The poem begins with the speaker prepared to write:
Between my finger and my thumb
The squat pen rests; snug as a gun.
It’s an important stanza to acknowledge because of its later significance, but most of the poem is devoted not to writing, but to being out in the fields. The majority of “Digging” flashes back in time, recollecting the speaker’s father, and later his grandfather, digging potatoes.
Heaney is acutely aware of our associative tendencies, and he uses that knowledge to advance the poem. One moment the speaker sees his older father gardening “among the flowerbeds,” which triggers a memory of the latter in his younger days, “Stooping in rhythm through potato drills/Where he was digging.” Later on, that same image—the methodical tilling with a spade—reminds the speaker of an even earlier memory of his grandfather, and the way the elder in his prime “fell to right away/Nicking and slicing neatly … going down and down/For the good turf. Digging.”
One of the joys of reading Heaney’s “Digging”—and most of the other poems in Death of a Naturalist—is appreciating his unpretentious vocabulary. He uses simple language and often relies on alliteration and monosyllables (“curt cuts”, “tall tops”) to describe the natural world. It’s not glamorous imagery, but neither is spending a day in the field.

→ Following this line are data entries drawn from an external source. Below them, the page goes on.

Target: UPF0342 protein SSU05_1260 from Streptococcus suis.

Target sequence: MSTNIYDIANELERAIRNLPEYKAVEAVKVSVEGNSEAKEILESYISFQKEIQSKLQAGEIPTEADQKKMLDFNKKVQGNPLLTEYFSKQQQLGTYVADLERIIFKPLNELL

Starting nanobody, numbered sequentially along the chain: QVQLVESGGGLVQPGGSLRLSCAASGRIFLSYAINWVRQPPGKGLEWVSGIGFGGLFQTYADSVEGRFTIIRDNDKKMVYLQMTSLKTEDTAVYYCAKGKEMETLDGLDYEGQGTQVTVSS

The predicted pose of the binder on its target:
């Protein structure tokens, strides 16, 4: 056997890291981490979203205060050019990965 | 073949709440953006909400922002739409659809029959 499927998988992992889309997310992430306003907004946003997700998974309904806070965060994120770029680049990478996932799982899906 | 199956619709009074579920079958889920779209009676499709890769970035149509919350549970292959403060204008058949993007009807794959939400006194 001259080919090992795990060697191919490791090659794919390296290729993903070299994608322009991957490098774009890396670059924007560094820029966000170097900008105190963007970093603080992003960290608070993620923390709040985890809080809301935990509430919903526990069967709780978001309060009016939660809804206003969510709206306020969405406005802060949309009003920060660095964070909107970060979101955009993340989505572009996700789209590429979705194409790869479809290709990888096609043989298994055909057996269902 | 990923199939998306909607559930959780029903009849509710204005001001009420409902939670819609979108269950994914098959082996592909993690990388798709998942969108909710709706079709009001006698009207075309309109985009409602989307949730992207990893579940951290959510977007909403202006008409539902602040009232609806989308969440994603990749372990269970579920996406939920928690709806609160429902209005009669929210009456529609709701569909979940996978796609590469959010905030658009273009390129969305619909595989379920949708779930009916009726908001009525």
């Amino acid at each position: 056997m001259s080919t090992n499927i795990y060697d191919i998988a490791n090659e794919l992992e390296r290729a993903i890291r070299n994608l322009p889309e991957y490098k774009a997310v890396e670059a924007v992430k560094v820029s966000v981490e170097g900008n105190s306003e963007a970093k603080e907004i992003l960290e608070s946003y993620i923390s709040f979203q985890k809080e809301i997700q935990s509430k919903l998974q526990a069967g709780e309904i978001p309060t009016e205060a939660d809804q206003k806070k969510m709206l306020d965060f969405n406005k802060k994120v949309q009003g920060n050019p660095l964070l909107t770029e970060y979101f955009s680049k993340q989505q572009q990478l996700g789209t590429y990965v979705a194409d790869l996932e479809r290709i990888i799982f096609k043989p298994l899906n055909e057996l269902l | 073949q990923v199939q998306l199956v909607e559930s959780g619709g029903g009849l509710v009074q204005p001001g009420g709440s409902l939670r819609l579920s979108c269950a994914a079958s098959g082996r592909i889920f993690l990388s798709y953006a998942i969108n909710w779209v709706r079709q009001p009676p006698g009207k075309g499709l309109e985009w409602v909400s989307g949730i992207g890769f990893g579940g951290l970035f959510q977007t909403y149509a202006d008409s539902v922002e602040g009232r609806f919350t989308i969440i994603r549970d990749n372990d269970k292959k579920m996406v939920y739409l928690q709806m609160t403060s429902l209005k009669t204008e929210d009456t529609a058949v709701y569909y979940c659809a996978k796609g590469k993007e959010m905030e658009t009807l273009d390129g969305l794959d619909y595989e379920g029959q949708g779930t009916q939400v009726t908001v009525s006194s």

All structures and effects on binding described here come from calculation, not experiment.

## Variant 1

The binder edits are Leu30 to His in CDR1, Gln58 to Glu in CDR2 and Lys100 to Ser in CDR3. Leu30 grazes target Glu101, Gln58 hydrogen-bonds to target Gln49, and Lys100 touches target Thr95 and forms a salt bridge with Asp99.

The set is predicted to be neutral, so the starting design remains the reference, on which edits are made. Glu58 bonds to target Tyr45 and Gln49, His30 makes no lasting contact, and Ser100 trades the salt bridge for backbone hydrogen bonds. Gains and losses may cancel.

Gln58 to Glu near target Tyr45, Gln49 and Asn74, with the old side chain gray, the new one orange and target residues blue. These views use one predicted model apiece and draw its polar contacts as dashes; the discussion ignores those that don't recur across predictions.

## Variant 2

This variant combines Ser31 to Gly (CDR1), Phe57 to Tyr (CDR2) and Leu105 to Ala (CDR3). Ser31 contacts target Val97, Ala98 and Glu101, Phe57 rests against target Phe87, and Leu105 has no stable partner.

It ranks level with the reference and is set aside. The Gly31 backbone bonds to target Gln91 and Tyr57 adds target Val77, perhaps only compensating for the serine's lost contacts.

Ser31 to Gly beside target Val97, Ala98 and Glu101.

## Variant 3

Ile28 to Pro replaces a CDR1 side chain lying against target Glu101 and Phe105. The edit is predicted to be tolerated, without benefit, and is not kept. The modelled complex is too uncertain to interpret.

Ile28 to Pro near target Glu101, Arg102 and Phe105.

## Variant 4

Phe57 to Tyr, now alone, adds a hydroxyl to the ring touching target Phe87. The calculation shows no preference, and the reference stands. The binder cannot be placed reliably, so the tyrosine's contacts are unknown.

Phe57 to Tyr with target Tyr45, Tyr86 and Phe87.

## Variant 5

He also uses movement to introduce more intricate ideas. Movement conveys a time jump, for example. Early on the speaker sees how his aging father “Bends low,” tending to his flowers, and then suddenly “comes up twenty years away”: He’s young and agile again, skillfully handling his shovel in the potato drills. Flashbacks in film or television often rely on more overt techniques—title cards, voiceover—making Heaney’s method not just economical and effective, but also impressive. Later on, movement alludes to mood and a point of view. Something as simple as “He straightened up” helps the reader imagine the admiring upward glance of a child toward his grandfather, looking up to him figuratively and literally.

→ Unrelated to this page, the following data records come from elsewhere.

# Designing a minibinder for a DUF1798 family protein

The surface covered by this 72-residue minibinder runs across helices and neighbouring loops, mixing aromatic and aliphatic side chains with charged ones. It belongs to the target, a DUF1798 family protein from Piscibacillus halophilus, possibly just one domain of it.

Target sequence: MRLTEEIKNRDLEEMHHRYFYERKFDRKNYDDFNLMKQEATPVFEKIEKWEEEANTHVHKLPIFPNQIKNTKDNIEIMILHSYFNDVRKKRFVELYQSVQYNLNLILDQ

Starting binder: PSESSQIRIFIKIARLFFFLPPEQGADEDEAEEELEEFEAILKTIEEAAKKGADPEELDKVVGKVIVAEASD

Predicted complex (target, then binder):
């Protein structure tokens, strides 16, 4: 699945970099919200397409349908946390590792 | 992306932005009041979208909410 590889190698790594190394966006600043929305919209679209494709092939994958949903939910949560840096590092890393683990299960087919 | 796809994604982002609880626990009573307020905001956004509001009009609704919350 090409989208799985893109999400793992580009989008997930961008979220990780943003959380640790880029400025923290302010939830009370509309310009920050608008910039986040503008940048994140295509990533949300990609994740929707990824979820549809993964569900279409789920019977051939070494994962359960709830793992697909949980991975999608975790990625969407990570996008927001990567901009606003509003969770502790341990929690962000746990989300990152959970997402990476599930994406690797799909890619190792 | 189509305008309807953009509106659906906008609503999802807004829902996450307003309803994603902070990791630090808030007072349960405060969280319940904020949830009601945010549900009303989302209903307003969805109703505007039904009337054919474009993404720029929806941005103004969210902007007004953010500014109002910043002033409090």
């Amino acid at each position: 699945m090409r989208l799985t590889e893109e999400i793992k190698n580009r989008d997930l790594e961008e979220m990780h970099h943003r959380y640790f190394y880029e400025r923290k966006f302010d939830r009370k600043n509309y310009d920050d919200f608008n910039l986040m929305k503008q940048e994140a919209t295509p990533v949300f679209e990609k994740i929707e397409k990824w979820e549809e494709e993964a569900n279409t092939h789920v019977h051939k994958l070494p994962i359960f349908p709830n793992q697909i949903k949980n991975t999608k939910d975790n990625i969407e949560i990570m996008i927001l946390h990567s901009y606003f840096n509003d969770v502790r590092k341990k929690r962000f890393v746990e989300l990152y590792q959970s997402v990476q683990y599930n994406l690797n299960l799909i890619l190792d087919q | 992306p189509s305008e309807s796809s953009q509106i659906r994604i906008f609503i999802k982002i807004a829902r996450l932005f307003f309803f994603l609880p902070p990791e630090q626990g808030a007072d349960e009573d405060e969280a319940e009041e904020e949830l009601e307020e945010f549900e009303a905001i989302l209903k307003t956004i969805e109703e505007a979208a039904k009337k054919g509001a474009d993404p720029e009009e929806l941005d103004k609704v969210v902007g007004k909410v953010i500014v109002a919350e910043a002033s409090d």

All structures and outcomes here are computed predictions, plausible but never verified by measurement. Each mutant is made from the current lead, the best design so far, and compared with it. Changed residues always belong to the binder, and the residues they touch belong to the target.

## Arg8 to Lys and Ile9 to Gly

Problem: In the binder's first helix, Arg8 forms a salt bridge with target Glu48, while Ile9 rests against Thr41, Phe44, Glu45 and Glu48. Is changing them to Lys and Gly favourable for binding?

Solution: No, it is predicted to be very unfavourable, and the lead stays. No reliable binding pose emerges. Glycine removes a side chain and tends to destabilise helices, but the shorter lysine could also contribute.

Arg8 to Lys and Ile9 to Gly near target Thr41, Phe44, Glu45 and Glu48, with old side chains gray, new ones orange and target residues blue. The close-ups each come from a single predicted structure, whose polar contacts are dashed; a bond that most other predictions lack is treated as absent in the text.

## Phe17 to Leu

Beyond its stylistic achievements, Heaney’s poem raises evergreen questions and fundamental frustrations about a child’s relationship to his forefathers: How can he live up to the memory of his paternal ancestors? Will he preserve or deviate from their ways?

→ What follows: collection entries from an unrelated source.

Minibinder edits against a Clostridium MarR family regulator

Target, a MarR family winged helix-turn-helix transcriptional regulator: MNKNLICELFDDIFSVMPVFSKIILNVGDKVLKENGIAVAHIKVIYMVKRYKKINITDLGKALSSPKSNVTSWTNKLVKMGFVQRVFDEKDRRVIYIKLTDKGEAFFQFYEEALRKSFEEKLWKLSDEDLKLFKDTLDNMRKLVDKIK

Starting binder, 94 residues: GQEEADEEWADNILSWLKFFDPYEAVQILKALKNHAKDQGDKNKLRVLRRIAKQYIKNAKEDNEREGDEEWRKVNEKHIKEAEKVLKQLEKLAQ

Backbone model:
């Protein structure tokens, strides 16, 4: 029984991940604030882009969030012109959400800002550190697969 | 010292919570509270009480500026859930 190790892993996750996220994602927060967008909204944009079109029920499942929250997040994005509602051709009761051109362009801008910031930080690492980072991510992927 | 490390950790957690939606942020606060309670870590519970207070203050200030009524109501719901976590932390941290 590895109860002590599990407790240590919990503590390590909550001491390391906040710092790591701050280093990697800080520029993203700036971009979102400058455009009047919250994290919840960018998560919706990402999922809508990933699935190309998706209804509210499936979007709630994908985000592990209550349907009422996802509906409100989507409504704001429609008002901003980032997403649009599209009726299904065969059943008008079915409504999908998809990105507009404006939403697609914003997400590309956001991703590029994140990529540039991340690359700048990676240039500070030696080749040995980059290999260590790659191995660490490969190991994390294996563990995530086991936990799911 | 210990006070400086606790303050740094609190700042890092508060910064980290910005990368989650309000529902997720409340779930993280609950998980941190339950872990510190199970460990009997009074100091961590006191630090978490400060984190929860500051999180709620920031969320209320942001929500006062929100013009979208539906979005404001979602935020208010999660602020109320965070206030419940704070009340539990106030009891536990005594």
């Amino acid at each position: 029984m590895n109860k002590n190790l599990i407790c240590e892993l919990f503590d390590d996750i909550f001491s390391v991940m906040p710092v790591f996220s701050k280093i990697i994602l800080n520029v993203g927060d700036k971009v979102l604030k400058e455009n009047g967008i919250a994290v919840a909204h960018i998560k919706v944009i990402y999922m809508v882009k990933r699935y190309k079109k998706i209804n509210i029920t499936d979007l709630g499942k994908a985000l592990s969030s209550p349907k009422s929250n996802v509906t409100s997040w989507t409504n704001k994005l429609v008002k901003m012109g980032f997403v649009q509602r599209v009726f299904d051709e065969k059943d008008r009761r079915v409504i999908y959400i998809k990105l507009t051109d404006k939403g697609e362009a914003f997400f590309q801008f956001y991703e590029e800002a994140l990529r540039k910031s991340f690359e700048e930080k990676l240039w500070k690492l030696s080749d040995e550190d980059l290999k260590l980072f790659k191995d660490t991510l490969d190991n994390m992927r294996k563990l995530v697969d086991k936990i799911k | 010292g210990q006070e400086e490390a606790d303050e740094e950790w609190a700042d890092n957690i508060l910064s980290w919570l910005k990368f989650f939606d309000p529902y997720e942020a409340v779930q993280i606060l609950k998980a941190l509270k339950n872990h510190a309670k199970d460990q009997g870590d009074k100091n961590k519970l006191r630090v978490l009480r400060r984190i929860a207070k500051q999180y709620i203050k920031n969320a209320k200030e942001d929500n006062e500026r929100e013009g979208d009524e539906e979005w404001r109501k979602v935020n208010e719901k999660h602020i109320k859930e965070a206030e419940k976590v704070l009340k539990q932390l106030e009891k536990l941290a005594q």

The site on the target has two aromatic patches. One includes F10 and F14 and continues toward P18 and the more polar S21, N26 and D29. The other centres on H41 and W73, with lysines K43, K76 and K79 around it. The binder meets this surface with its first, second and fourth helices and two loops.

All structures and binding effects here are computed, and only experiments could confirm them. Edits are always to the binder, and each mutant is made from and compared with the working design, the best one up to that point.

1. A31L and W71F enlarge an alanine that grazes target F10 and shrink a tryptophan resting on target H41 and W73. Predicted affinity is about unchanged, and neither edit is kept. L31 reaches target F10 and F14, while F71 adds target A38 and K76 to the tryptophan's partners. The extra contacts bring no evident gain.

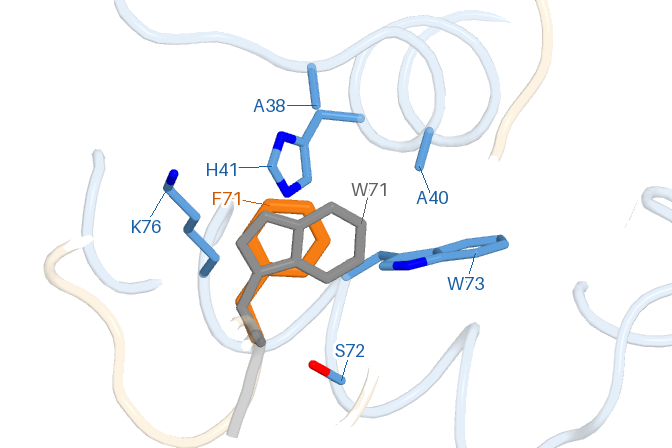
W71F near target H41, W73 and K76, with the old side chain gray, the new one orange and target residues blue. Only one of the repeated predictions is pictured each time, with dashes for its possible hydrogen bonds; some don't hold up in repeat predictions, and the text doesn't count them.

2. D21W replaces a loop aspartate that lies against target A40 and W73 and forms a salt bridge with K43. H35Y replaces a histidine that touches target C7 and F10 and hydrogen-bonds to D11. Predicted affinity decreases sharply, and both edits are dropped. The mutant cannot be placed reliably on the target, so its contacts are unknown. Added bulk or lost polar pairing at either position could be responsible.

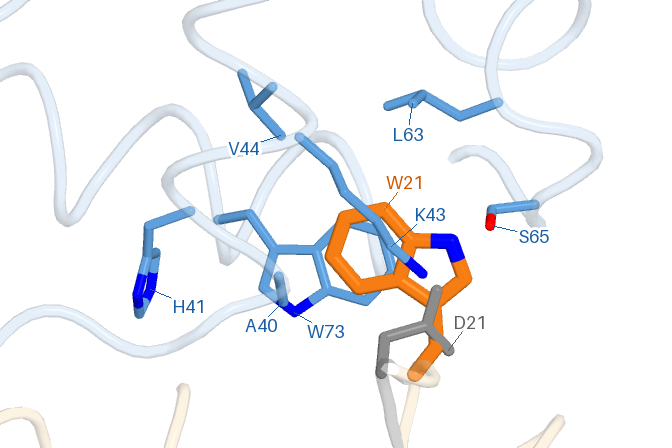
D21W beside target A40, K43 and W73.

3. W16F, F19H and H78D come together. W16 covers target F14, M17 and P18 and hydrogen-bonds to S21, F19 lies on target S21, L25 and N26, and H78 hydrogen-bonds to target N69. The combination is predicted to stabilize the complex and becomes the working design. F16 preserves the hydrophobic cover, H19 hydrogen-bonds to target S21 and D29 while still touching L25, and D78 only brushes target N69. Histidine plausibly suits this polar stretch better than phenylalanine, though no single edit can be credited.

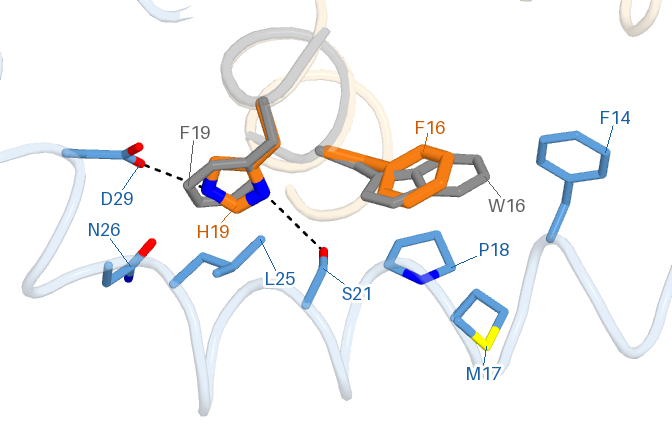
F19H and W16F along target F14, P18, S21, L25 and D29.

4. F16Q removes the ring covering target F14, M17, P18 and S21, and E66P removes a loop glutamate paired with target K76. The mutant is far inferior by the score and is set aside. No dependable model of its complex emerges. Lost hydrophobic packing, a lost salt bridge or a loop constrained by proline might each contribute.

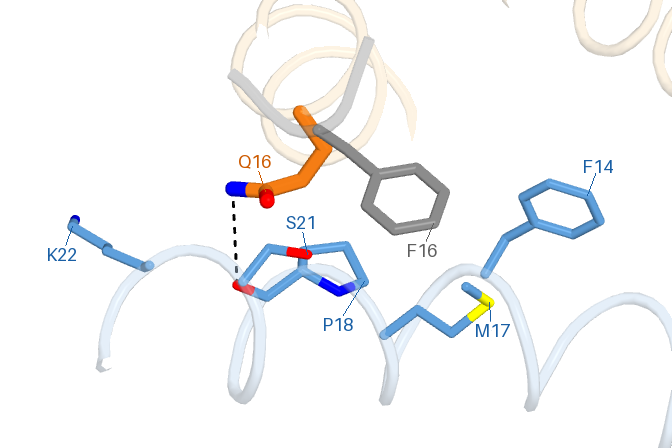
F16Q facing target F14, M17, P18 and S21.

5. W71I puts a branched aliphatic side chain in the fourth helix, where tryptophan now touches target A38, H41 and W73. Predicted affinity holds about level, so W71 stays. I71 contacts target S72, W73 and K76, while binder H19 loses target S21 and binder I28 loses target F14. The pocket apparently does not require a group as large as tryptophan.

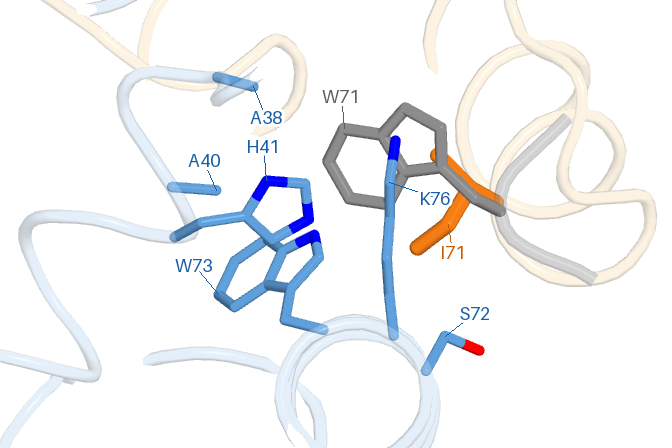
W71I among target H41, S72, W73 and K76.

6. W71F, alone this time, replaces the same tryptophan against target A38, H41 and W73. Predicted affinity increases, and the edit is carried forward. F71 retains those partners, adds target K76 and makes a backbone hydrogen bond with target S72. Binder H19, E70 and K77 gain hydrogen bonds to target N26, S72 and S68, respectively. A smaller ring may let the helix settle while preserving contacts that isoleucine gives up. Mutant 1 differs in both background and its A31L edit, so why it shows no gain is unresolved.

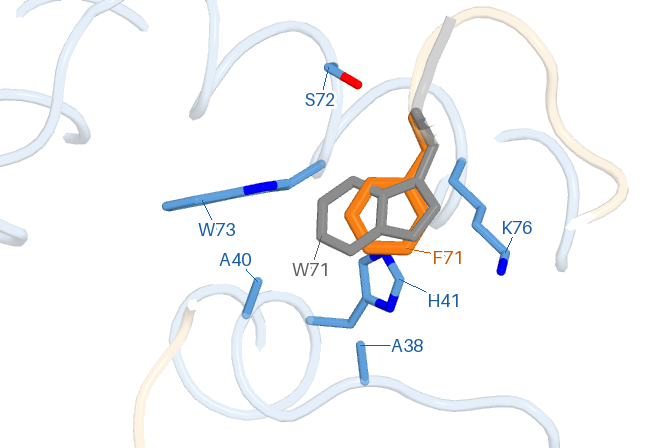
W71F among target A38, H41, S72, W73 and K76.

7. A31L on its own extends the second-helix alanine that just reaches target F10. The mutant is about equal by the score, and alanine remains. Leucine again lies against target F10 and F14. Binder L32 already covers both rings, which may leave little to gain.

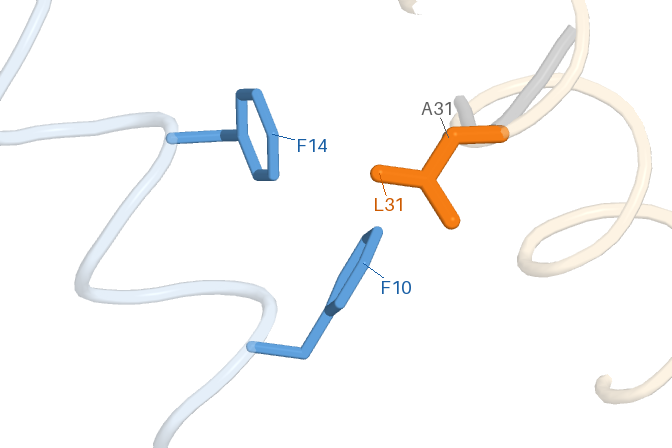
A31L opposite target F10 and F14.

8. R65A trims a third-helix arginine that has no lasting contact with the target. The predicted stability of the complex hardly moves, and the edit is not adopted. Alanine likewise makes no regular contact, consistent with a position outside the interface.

The cold smell of potato mould, the squelch and slap
Of soggy peat, the curt cuts of an edge
Through living roots awaken in my head.
But I’ve no spade to follow men like them. (emphasis added)
According to a 2014 Census Bureau report, 22 percent of sons worked simultaneously with their fathers by age 30, and an additional 6 percent worked somewhere their father used to work by that same age. It’s easy to conceive that in different historical eras that number would have been much higher, especially given how common agriculture jobs were before industrialization. That’s largely a story of economic mobility and higher standards of living—but it’s also one of breaking away from previous ways of life, including from a sort of professional patrimony.
That’s precisely what the speaker in “Digging” reckons with. Again, Heaney doesn’t romanticize the field (“squelch and slap” doesn’t exactly warm the heart), but he recognizes that something has been lost by departing from his father’s and grandfather’s profession. The sights and sounds of digging awaken the memory of those “living roots.” He admires their lives in the field, but acknowledges he can’t replicate them—“I’ve no spade to follow men like them.”—with his own line of work. Not exactly, at least.
In recent years, many on the right have lamented a loss of heritage resulting from modernity’s disruptions, from an elite economy less reliant on manual labor to rootless “Anywheres” detached from community ties. Heaney acknowledges a loss, but he doesn’t end there. Immediately after the stanza above, the poem concludes with a modified version of its opening:
Between my finger and my thumb
The squat pen rests.
I’ll dig with it.
“Digging” doesn’t delve into why the speaker traded a spade for a pen, why he writes instead of digs. But the last stanza suggests that he refuses to feel resigned over the switch. Quite the contrary. The speaker seems ready to honor his father and grandfather through his own form of digging, one that has adapted to changing times. He deviates from his father and grandfather—but he doesn’t dismiss them.
Heaney’s poem is a moving retrospective of a child’s admiration for the men in his life. It cultivates a desire not merely to follow and imitate our own paternal living roots, but to dig deep and seek creative ways to honor them.